The village women circle around her and judiciously dust the dirt from her. I watch her allow the many hands touch her. By the time the women finish not a speck of earth remains on her. The village men and children break into exuberant song and welcome us as we proceed back to the cemetery gates. 

She thinks that this is about respect for a weird tradition. An obligation she will fulfil and can then forget. But she feels more obligated, not less. Her mother tried to prepare her but she had not believed. 

She cannot contain herself any longer.  As we slowly pass through the cemetery gates she turns to a village woman walking beside her.  The woman is similar in age to herself.

 ‘What has gone on here?’ She says. ‘My mother told me she would explain when I got home but I’d like to know now. There is something important here that I am missing.’

‘Your mother must have worried about frightening you for her not to tell you,’ comes the woman’s reply, ‘are you sure you want to know right now?’

‘I think so.’ She says.

‘Rest here with me then.’ The woman says, indicating a nearby low bench.  ‘I will ask you a question, then you ask me one, alright?’ They sit down together, each half turned towards the other. A calm descends over them despite the festivities that are beginning.

‘What do you do?’ The village woman asks her with great softness. ‘Do you follow in your mother’s footsteps?’

‘I do. Like her I am a nurse. What do you do?’ She hopes to deflect the conversation away from herself. She wants some time for her mind to catch up.

‘I am a nurse to, like you and the women here in this village today. Most of us do not live here. Over many generations we have spread to all parts of the world but we come here once in every generation, with our men and children. We come when the women of your family visit. My mother tells me of when your mother came. My grandmother tells of when your grandmother came.’ 

She is silent so the village woman continues with another question.

‘Do you know who we buried here, in this cemetery?’ She moves to put her arm around my precious descendant. 

‘Soldiers, aren’t they?’

‘No. They are the women from this village. Carer is a good name for what they were at the start. The soldiers, who they tended, lie in unmarked graves beneath our fields. You are not the only one to think the graves belong to soldiers, we choose to let people believe it is so.’ 

The village woman pauses, watching her, still holding her, waiting for her question. One does not come so the woman starts speaking again.

‘That long time ago soldiers were left to die where they fell. No one knew any better. Here is where that changed. Tell me, are you good, good at nursing?’ 

‘I am. It is all I have ever wanted to do.’ She answers.

‘That is how it is with me, with the women of this village. Your ancestor, buried here with our women, made us this way. She dared us, furnished us with the courage to face the pain of others. We do not forget her. Today we see her again, beside you.

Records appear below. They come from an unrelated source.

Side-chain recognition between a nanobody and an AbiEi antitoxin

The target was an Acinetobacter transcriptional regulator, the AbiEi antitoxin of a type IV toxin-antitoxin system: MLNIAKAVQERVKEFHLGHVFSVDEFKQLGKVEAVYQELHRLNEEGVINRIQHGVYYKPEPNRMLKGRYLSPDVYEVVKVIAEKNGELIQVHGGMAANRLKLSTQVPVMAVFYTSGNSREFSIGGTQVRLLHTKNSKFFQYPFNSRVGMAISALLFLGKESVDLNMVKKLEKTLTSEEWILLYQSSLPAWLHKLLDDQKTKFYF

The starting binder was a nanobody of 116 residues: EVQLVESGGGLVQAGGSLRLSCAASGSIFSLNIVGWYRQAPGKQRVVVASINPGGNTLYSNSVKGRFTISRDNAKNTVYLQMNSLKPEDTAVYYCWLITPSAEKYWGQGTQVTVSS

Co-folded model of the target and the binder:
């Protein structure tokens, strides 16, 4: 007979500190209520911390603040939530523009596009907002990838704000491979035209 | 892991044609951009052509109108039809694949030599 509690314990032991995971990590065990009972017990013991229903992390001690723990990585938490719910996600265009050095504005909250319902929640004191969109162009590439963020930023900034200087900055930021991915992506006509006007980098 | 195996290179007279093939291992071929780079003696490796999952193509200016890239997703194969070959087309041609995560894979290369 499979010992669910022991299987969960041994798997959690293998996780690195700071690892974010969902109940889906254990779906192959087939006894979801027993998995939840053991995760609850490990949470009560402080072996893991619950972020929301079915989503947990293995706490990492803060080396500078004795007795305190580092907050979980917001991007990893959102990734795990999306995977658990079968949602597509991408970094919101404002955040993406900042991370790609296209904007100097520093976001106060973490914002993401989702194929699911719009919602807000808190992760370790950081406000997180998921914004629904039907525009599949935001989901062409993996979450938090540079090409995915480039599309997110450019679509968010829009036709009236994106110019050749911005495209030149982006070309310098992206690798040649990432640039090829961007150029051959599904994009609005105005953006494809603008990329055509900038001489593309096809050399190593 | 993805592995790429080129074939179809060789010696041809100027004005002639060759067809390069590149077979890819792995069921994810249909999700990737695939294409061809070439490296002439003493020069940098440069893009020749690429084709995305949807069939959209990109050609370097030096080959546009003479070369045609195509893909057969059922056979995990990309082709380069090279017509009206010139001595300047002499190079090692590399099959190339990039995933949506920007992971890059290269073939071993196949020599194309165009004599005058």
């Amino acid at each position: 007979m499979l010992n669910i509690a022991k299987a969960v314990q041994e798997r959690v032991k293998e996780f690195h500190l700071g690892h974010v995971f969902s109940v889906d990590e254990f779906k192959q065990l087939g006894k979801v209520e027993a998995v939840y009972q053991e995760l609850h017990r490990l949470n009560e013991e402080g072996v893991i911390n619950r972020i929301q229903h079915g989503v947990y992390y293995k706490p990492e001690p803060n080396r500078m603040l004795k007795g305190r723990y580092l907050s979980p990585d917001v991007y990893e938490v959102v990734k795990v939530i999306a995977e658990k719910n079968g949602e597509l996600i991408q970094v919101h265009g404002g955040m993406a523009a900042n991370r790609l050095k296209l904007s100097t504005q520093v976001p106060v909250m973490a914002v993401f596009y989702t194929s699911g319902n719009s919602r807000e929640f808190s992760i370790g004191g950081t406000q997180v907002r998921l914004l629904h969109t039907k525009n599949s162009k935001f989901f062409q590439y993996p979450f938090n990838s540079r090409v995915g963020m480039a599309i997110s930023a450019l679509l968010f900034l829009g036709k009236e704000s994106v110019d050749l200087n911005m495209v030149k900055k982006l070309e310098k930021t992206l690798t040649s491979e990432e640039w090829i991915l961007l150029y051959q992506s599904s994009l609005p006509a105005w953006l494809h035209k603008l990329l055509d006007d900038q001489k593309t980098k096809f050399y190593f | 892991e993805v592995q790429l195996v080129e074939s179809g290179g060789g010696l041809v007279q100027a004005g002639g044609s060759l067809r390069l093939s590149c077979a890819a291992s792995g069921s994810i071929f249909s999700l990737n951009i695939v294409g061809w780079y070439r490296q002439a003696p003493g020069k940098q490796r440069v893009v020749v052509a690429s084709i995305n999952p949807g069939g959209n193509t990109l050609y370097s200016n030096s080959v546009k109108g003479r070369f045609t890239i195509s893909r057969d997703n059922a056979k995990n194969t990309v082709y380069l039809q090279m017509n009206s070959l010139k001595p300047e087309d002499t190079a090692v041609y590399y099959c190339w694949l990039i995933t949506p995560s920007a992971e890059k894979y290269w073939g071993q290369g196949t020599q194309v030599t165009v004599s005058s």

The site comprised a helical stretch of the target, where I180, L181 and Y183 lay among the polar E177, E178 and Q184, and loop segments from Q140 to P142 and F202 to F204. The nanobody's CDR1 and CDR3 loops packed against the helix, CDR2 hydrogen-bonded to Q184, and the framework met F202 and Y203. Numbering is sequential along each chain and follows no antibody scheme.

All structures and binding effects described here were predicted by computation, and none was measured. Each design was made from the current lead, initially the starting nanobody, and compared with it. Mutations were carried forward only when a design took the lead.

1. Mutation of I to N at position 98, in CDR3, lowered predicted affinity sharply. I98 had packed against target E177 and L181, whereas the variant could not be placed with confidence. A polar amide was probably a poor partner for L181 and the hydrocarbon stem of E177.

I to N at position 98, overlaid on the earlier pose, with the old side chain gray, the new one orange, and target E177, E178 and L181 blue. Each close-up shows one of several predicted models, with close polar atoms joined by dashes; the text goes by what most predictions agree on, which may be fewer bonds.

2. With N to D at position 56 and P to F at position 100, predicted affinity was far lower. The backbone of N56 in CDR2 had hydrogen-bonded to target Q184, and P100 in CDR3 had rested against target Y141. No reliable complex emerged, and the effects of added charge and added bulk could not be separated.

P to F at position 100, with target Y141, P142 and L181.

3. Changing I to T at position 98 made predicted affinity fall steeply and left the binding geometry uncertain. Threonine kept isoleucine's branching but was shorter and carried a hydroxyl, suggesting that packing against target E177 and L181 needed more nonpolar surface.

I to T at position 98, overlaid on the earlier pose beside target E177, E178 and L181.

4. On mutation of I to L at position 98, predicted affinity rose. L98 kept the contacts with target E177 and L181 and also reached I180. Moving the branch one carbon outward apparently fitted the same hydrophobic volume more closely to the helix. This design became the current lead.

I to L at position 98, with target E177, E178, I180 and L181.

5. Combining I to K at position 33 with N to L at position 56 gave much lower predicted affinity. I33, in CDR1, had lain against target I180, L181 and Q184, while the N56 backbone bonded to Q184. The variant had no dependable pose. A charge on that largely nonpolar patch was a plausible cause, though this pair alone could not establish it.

From today you will see her too. You will see her beside your mother and you will see her beside your daughter when you have her.’ 

‘You mean she is she here, now?’ My girl says, her face pale. She raises her hand to her mouth and draws a breath through her open fingers.

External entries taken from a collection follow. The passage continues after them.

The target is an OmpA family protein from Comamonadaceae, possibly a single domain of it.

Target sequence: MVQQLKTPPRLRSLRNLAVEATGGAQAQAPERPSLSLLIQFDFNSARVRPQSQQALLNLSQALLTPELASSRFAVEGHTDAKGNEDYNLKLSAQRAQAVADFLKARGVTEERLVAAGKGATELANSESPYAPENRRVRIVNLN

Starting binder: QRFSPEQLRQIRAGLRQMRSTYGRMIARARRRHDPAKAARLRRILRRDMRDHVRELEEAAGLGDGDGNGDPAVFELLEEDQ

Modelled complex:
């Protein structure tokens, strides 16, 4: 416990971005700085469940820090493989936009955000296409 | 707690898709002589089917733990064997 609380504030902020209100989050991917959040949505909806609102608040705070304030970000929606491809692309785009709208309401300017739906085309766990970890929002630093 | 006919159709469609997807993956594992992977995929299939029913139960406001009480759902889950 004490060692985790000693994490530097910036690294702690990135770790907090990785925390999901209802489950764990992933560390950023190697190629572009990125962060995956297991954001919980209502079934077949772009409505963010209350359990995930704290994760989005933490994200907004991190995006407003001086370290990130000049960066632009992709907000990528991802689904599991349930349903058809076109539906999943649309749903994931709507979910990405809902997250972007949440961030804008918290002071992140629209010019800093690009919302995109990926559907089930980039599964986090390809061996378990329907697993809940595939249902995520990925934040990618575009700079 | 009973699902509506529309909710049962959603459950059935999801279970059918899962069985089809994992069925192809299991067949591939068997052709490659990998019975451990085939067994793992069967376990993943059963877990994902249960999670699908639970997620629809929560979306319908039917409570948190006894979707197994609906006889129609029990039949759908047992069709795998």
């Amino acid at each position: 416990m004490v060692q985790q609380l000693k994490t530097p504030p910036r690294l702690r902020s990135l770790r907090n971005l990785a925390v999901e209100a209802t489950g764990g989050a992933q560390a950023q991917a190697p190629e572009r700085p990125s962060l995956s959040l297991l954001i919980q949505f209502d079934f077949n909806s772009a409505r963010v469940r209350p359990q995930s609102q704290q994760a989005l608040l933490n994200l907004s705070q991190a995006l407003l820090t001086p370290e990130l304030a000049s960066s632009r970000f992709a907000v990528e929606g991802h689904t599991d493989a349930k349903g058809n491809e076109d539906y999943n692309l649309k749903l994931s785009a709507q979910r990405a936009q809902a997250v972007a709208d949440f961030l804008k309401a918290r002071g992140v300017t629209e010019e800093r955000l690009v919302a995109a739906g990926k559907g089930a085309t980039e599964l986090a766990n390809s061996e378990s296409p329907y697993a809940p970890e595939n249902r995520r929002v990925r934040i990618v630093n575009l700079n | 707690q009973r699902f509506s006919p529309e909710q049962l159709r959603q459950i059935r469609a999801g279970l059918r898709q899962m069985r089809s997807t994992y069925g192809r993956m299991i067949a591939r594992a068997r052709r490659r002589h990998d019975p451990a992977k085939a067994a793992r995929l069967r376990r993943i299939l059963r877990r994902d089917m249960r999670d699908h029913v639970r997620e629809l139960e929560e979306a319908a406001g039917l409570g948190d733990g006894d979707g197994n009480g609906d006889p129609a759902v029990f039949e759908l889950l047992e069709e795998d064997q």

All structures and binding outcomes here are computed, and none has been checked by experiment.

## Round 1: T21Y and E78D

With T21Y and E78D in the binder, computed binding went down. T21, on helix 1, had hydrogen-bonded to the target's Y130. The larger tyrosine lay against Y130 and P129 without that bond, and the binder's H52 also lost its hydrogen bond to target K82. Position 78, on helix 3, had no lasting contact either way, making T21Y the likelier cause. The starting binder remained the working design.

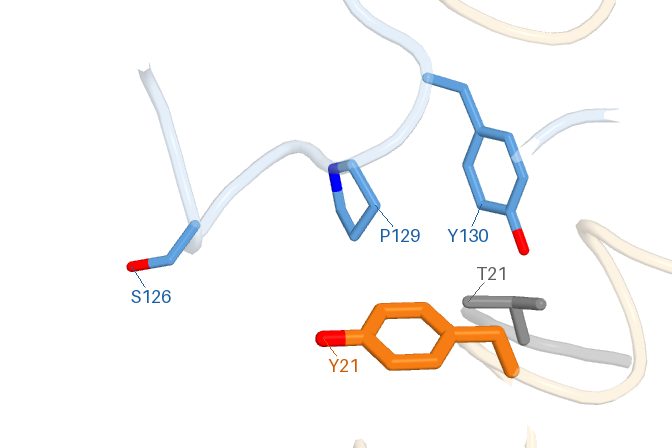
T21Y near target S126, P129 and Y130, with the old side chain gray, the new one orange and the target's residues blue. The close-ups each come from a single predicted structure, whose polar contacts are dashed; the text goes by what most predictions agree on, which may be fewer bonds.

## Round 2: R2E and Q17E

‘Of course.’ They stand up from the bench together, arm in arm, and turn towards me.

‘So this is why I had to come, so I could see her?’ She whispers.

‘Yes, but also you had to come so that I could see her. You had to come. Your mother had to come so that my mother could see. My daughter will see her when your daughter comes.’

‘But what does it mean?' She whispers back to the village woman, still looking at me.

‘Nursing is within you, always was. It is also that way for me. But seeing her, bringing her to us, ensures that what started here will go on. It will be passed on, taught, shared, never forgotten.' With that said, without any further questions, the three of us move off to join the celebrations.

She knows now. Knows that since me there has been a woman in every generation of my family. She knows that my brave friends from a time long ago have had a woman in each generation of their families. She knows our vocation started here. She knows now how it continues on.